▶ Problem
Output the data unchanged and complete, minus the images.

▶ Dataset entries
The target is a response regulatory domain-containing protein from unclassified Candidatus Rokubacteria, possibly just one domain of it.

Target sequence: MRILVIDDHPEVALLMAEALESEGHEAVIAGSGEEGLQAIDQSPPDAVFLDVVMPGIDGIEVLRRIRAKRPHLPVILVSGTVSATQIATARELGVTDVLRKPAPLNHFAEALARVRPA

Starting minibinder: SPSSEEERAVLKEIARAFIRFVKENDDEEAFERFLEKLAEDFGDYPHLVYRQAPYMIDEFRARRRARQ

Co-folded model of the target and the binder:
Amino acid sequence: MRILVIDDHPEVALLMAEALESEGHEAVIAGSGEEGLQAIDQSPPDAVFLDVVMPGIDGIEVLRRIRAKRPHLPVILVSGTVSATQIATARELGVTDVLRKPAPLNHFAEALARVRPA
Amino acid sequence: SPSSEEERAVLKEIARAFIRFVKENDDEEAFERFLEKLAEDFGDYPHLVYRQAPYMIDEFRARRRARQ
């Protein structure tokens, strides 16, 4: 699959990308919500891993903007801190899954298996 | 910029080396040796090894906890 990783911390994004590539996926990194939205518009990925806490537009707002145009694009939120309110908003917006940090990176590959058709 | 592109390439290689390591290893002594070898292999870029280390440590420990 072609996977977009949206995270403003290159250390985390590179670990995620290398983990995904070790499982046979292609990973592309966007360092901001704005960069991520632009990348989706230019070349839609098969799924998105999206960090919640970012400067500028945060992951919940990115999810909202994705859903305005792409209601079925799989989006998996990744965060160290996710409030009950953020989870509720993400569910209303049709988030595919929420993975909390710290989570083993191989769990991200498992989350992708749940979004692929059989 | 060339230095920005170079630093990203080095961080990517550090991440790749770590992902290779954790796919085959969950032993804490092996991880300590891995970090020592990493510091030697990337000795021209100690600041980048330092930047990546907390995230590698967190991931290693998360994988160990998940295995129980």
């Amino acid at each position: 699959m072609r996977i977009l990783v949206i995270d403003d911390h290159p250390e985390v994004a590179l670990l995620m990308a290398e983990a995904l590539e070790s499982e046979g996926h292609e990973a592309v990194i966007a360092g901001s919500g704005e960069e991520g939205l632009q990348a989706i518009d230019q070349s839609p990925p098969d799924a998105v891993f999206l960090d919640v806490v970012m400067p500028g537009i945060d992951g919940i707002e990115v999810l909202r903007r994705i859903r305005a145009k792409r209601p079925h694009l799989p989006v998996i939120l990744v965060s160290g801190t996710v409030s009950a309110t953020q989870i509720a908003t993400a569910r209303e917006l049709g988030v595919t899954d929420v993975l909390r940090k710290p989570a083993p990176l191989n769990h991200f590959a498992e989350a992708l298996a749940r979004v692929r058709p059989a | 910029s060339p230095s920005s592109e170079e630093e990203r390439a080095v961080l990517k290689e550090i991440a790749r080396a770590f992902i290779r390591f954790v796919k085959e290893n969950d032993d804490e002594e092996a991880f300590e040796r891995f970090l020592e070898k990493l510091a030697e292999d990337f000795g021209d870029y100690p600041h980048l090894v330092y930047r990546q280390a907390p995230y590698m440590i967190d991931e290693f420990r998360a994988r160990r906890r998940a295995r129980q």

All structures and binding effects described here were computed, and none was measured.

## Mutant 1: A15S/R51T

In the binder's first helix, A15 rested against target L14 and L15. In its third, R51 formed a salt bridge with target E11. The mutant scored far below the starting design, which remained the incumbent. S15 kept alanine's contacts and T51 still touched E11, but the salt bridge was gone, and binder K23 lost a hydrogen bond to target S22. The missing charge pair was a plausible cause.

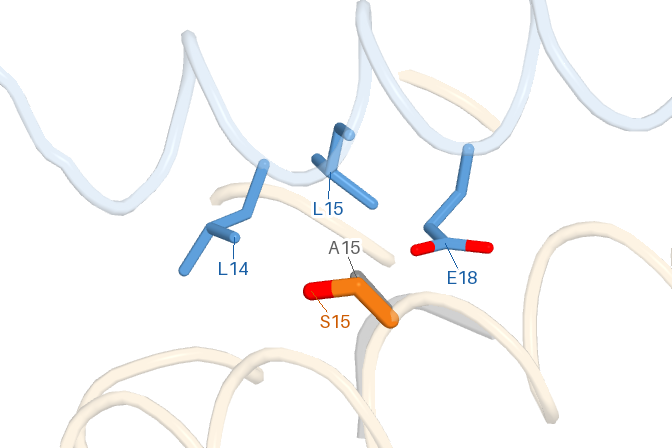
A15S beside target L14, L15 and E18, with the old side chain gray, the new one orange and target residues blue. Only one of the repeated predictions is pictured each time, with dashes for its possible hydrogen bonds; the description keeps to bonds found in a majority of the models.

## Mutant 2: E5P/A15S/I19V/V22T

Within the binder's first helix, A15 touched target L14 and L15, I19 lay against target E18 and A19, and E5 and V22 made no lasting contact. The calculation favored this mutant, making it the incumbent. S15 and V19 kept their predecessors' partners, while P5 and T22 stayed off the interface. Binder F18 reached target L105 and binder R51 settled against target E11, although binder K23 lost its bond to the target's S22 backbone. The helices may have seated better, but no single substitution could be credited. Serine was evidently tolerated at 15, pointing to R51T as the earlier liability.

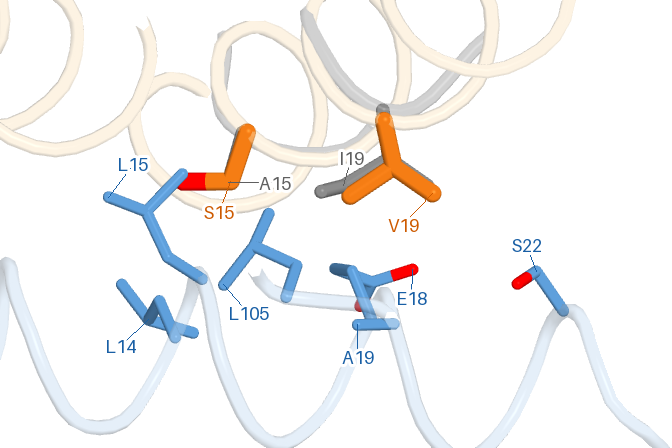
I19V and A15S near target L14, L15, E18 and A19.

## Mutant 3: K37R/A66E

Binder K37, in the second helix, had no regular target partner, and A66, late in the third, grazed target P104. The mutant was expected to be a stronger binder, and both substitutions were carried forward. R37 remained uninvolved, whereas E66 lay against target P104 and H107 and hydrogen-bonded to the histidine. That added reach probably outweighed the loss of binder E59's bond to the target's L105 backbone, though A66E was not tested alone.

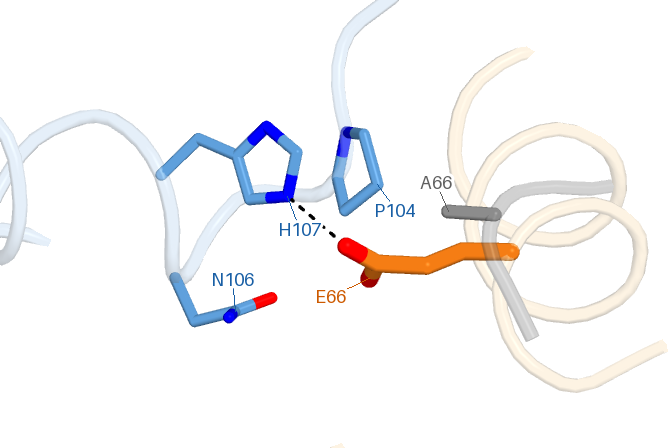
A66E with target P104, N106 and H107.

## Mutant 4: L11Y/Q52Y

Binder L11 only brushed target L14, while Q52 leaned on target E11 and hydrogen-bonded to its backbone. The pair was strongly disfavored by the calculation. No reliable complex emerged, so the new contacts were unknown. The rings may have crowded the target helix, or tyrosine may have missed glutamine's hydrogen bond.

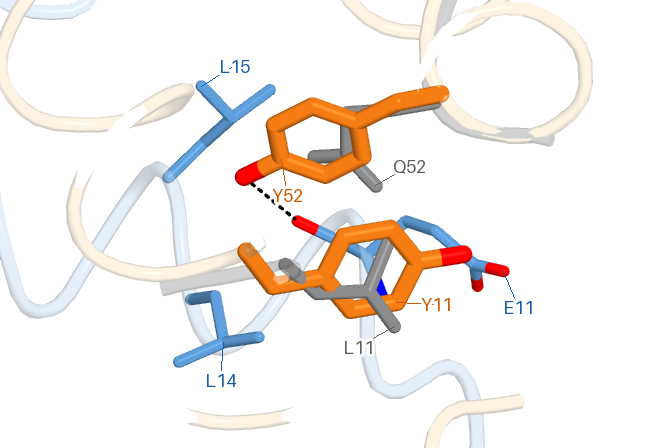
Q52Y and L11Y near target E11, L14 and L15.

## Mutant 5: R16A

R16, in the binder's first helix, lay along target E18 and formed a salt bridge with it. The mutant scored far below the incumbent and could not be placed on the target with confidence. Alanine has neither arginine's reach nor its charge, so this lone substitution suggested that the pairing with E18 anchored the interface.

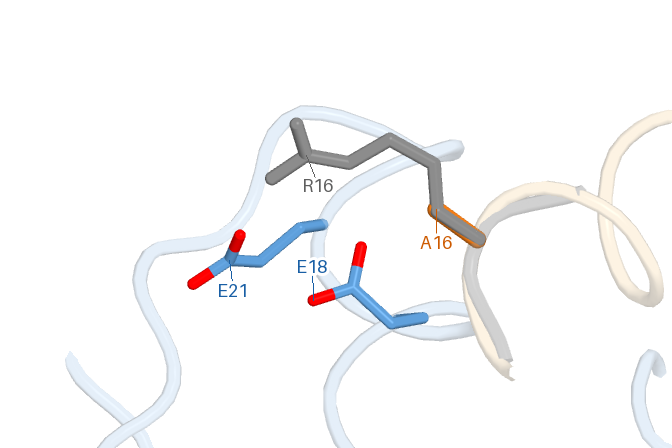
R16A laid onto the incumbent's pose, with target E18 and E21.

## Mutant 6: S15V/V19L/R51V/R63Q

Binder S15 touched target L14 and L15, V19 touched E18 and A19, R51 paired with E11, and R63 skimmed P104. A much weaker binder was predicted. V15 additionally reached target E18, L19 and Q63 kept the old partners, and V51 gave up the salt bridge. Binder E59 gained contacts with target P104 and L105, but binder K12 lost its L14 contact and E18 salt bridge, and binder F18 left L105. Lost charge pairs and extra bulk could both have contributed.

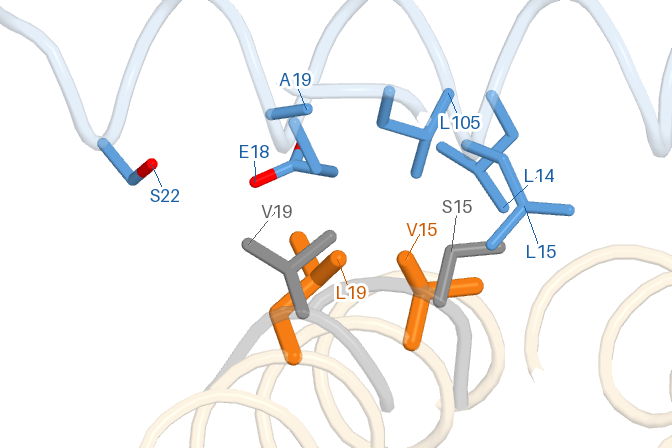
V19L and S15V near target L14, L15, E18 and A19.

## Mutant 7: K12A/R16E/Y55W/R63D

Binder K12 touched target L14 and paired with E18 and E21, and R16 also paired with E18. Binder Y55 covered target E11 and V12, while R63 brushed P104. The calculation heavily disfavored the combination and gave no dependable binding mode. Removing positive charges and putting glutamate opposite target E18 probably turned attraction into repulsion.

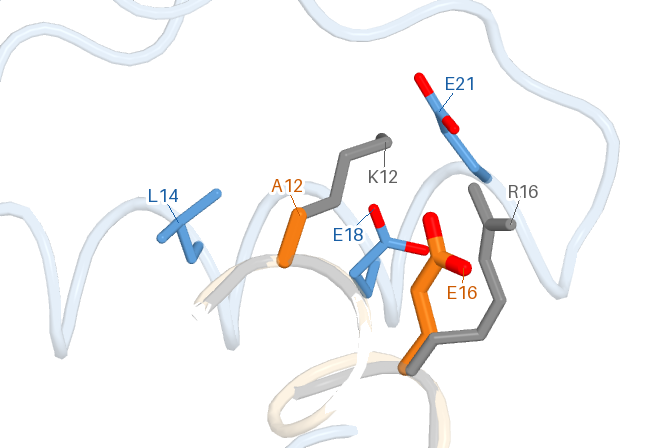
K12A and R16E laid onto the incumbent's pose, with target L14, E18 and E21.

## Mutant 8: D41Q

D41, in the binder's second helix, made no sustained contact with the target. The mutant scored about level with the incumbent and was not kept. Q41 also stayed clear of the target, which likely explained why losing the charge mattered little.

▶ Exercise response
The target is a response regulatory domain-containing protein from unclassified Candidatus Rokubacteria, possibly just one domain of it.

Target sequence: MRILVIDDHPEVALLMAEALESEGHEAVIAGSGEEGLQAIDQSPPDAVFLDVVMPGIDGIEVLRRIRAKRPHLPVILVSGTVSATQIATARELGVTDVLRKPAPLNHFAEALARVRPA

Starting minibinder: SPSSEEERAVLKEIARAFIRFVKENDDEEAFERFLEKLAEDFGDYPHLVYRQAPYMIDEFRARRRARQ

Co-folded model of the target and the binder:
Amino acid sequence: MRILVIDDHPEVALLMAEALESEGHEAVIAGSGEEGLQAIDQSPPDAVFLDVVMPGIDGIEVLRRIRAKRPHLPVILVSGTVSATQIATARELGVTDVLRKPAPLNHFAEALARVRPA
Amino acid sequence: SPSSEEERAVLKEIARAFIRFVKENDDEEAFERFLEKLAEDFGDYPHLVYRQAPYMIDEFRARRRARQ
């Protein structure tokens, strides 16, 4: 699959990308919500891993903007801190899954298996 | 910029080396040796090894906890 990783911390994004590539996926990194939205518009990925806490537009707002145009694009939120309110908003917006940090990176590959058709 | 592109390439290689390591290893002594070898292999870029280390440590420990 072609996977977009949206995270403003290159250390985390590179670990995620290398983990995904070790499982046979292609990973592309966007360092901001704005960069991520632009990348989706230019070349839609098969799924998105999206960090919640970012400067500028945060992951919940990115999810909202994705859903305005792409209601079925799989989006998996990744965060160290996710409030009950953020989870509720993400569910209303049709988030595919929420993975909390710290989570083993191989769990991200498992989350992708749940979004692929059989 | 060339230095920005170079630093990203080095961080990517550090991440790749770590992902290779954790796919085959969950032993804490092996991880300590891995970090020592990493510091030697990337000795021209100690600041980048330092930047990546907390995230590698967190991931290693998360994988160990998940295995129980």
């Amino acid at each position: 699959m072609r996977i977009l990783v949206i995270d403003d911390h290159p250390e985390v994004a590179l670990l995620m990308a290398e983990a995904l590539e070790s499982e046979g996926h292609e990973a592309v990194i966007a360092g901001s919500g704005e960069e991520g939205l632009q990348a989706i518009d230019q070349s839609p990925p098969d799924a998105v891993f999206l960090d919640v806490v970012m400067p500028g537009i945060d992951g919940i707002e990115v999810l909202r903007r994705i859903r305005a145009k792409r209601p079925h694009l799989p989006v998996i939120l990744v965060s160290g801190t996710v409030s009950a309110t953020q989870i509720a908003t993400a569910r209303e917006l049709g988030v595919t899954d929420v993975l909390r940090k710290p989570a083993p990176l191989n769990h991200f590959a498992e989350a992708l298996a749940r979004v692929r058709p059989a | 910029s060339p230095s920005s592109e170079e630093e990203r390439a080095v961080l990517k290689e550090i991440a790749r080396a770590f992902i290779r390591f954790v796919k085959e290893n969950d032993d804490e002594e092996a991880f300590e040796r891995f970090l020592e070898k990493l510091a030697e292999d990337f000795g021209d870029y100690p600041h980048l090894v330092y930047r990546q280390a907390p995230y590698m440590i967190d991931e290693f420990r998360a994988r160990r906890r998940a295995r129980q």

All structures and binding effects described here were computed, and none was measured.

## Mutant 1: A15S/R51T

In the binder's first helix, A15 rested against target L14 and L15. In its third, R51 formed a salt bridge with target E11. The mutant scored far below the starting design, which remained the incumbent. S15 kept alanine's contacts and T51 still touched E11, but the salt bridge was gone, and binder K23 lost a hydrogen bond to target S22. The missing charge pair was a plausible cause.

A15S beside target L14, L15 and E18, with the old side chain gray, the new one orange and target residues blue. Only one of the repeated predictions is pictured each time, with dashes for its possible hydrogen bonds; the description keeps to bonds found in a majority of the models.

## Mutant 2: E5P/A15S/I19V/V22T

Within the binder's first helix, A15 touched target L14 and L15, I19 lay against target E18 and A19, and E5 and V22 made no lasting contact. The calculation favored this mutant, making it the incumbent. S15 and V19 kept their predecessors' partners, while P5 and T22 stayed off the interface. Binder F18 reached target L105 and binder R51 settled against target E11, although binder K23 lost its bond to the target's S22 backbone. The helices may have seated better, but no single substitution could be credited. Serine was evidently tolerated at 15, pointing to R51T as the earlier liability.

I19V and A15S near target L14, L15, E18 and A19.

## Mutant 3: K37R/A66E

Binder K37, in the second helix, had no regular target partner, and A66, late in the third, grazed target P104. The mutant was expected to be a stronger binder, and both substitutions were carried forward. R37 remained uninvolved, whereas E66 lay against target P104 and H107 and hydrogen-bonded to the histidine. That added reach probably outweighed the loss of binder E59's bond to the target's L105 backbone, though A66E was not tested alone.

A66E with target P104, N106 and H107.

## Mutant 4: L11Y/Q52Y

Binder L11 only brushed target L14, while Q52 leaned on target E11 and hydrogen-bonded to its backbone. The pair was strongly disfavored by the calculation. No reliable complex emerged, so the new contacts were unknown. The rings may have crowded the target helix, or tyrosine may have missed glutamine's hydrogen bond.

Q52Y and L11Y near target E11, L14 and L15.

## Mutant 5: R16A

R16, in the binder's first helix, lay along target E18 and formed a salt bridge with it. The mutant scored far below the incumbent and could not be placed on the target with confidence. Alanine has neither arginine's reach nor its charge, so this lone substitution suggested that the pairing with E18 anchored the interface.

R16A laid onto the incumbent's pose, with target E18 and E21.

## Mutant 6: S15V/V19L/R51V/R63Q

Binder S15 touched target L14 and L15, V19 touched E18 and A19, R51 paired with E11, and R63 skimmed P104. A much weaker binder was predicted. V15 additionally reached target E18, L19 and Q63 kept the old partners, and V51 gave up the salt bridge. Binder E59 gained contacts with target P104 and L105, but binder K12 lost its L14 contact and E18 salt bridge, and binder F18 left L105. Lost charge pairs and extra bulk could both have contributed.

V19L and S15V near target L14, L15, E18 and A19.

## Mutant 7: K12A/R16E/Y55W/R63D

Binder K12 touched target L14 and paired with E18 and E21, and R16 also paired with E18. Binder Y55 covered target E11 and V12, while R63 brushed P104. The calculation heavily disfavored the combination and gave no dependable binding mode. Removing positive charges and putting glutamate opposite target E18 probably turned attraction into repulsion.

K12A and R16E laid onto the incumbent's pose, with target L14, E18 and E21.

## Mutant 8: D41Q

D41, in the binder's second helix, made no sustained contact with the target. The mutant scored about level with the incumbent and was not kept. Q41 also stayed clear of the target, which likely explained why losing the charge mattered little.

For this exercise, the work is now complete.